Morag is thrilled to be unaccompanied, but it’s not to last, and when troublesome stepdaughter Macy hoves into view, Mothers and Daughters assumes a heightened gravitas as Ladd demonstrates that wisdom is not necessarily the preserve of older folk.
The only fully sane and balanced twosome in the group is waiting in Lombadina. Single mother Amira and her daughter Tess decamped to the north several months earlier for a teacher exchange programme. The women became friends as young mothers, but the passage of time and the evolution of character present obstacles. How much of a decade-long friendship is based on real connection and commonalities and how much on nostalgia? With elegance and clarity Ladd depicts the fondness, the memory of love, that linger in place of true closeness as teenage girls come to terms with the dissolution of a tight bond forged in childhood.
Amira considers the quiet community a model of how things should be done and bristles at her friend’s assessment of it as “primitive”. While Amira and her daughter have already formed deep roots in their new home, it is a place nearly as alien to Caro and Fiona as to Scottish Morag. The isolated, no-frills setting exposes prejudice in the women and exacerbates their bickering; it acts as an emotional hothouse that mirrors the arid dryness of the landscape and lays bare every fear and insecurity.

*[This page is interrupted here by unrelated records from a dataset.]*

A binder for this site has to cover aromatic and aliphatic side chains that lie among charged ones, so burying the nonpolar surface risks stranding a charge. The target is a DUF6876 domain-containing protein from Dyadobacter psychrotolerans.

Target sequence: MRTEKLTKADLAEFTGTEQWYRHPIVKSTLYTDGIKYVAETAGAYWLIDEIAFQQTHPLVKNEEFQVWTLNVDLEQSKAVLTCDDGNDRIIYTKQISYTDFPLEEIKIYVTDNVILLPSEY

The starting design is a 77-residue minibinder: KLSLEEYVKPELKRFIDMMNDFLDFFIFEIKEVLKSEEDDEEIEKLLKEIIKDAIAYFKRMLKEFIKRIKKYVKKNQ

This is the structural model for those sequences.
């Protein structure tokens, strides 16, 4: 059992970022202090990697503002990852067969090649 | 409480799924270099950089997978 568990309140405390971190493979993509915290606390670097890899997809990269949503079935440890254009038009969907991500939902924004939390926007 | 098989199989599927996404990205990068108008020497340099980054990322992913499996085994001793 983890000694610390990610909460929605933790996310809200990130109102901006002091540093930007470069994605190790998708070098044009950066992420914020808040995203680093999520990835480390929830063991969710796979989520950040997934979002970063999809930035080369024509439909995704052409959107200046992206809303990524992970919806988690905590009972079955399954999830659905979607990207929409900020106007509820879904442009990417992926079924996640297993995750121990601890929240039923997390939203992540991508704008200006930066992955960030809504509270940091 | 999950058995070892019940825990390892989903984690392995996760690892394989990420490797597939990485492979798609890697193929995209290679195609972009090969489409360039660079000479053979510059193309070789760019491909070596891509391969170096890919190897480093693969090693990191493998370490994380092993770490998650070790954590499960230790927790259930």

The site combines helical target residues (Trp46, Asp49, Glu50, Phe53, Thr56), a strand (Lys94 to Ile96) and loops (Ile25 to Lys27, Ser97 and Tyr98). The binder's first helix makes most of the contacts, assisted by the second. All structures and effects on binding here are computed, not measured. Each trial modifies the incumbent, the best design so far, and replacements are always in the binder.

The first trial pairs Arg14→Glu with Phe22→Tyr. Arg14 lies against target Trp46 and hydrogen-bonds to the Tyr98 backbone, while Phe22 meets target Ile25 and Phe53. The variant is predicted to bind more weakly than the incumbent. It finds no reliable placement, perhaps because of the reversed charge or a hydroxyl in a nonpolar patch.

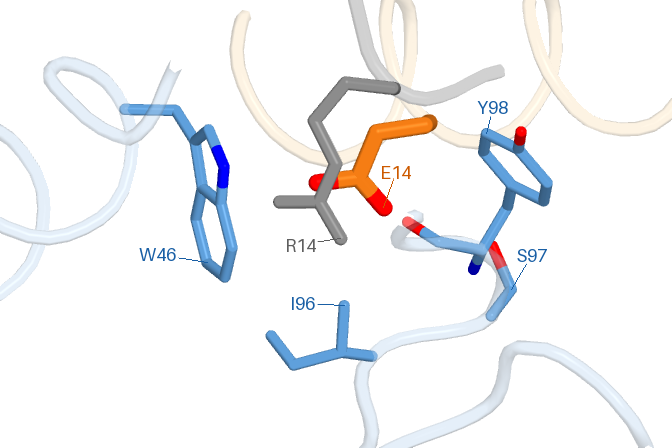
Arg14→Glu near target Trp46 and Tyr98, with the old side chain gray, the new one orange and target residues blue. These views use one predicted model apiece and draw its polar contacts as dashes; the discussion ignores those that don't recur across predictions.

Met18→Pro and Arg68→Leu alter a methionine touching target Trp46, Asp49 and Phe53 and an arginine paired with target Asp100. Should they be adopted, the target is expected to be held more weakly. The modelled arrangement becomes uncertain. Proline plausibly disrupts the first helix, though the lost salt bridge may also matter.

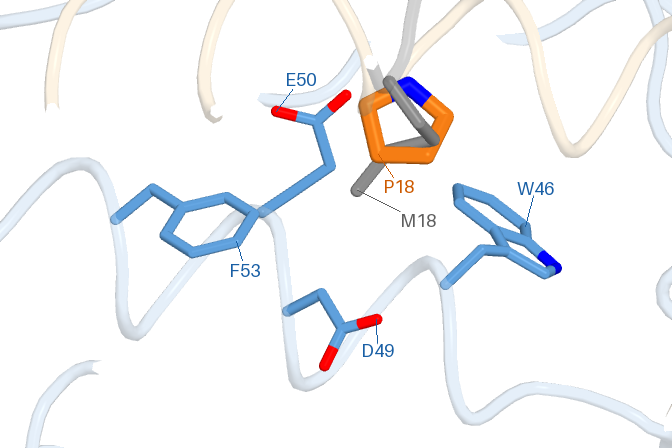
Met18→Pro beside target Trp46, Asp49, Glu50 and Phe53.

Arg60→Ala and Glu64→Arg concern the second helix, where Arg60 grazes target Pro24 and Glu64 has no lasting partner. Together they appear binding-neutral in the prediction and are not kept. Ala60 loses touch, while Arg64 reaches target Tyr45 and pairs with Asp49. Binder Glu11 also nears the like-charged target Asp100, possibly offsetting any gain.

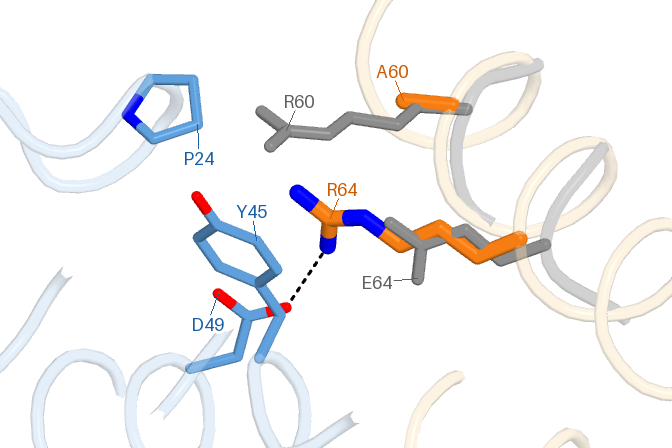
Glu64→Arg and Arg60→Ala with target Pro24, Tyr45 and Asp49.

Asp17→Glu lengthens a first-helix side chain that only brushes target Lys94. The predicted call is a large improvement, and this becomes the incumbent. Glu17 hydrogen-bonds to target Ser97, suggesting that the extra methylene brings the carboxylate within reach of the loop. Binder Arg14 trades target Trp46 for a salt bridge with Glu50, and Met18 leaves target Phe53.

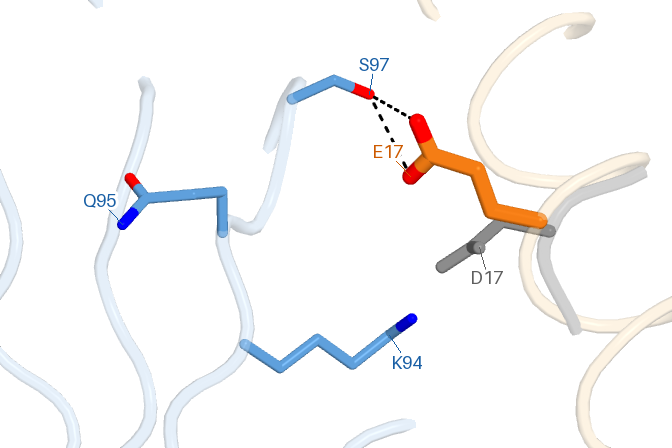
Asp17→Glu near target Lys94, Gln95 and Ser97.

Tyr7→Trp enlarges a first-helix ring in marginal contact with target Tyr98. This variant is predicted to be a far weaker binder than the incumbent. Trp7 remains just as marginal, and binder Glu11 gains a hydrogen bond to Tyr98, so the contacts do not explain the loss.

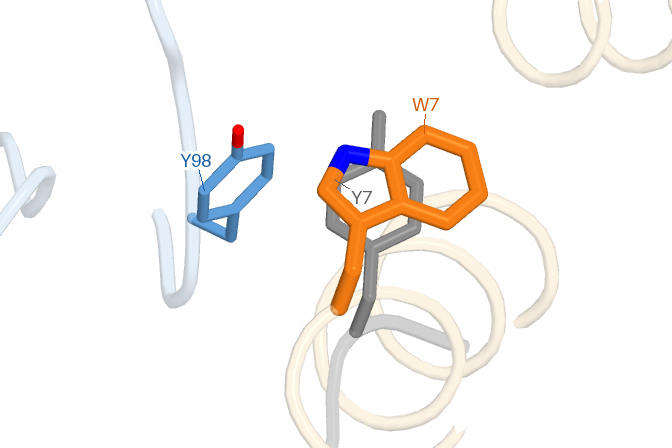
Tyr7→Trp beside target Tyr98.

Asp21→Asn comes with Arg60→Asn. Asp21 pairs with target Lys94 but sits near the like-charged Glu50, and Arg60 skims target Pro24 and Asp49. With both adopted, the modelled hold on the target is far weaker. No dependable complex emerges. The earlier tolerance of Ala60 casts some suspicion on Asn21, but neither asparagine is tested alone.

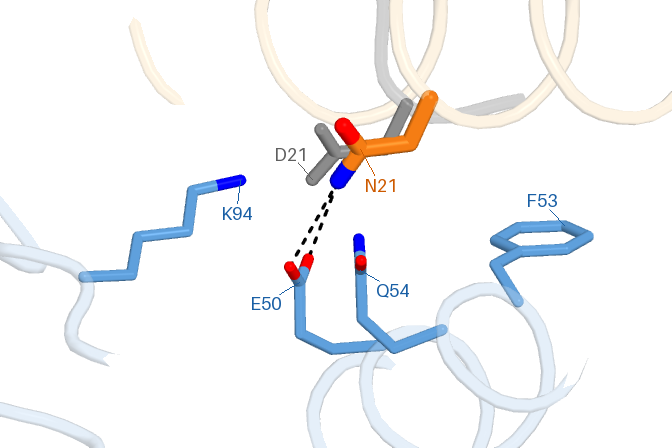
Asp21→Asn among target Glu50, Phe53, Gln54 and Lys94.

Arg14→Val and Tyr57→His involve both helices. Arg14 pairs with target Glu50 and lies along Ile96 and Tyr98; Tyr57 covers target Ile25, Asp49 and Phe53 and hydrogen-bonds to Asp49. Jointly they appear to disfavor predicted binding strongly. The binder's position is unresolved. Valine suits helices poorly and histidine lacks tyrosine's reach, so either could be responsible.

Ladd is an arch observer of speech and conduct, and moments of casual racism illuminate a chasm in Australian culture and suggest that the divide between the heavily populated coasts and the remote aboriginal territories is more than geographic.
Mothers and Daughters is a fascinating, carefully structured and often profound examination of friendship and the titular relationships that sit at the centre of many women’s lives.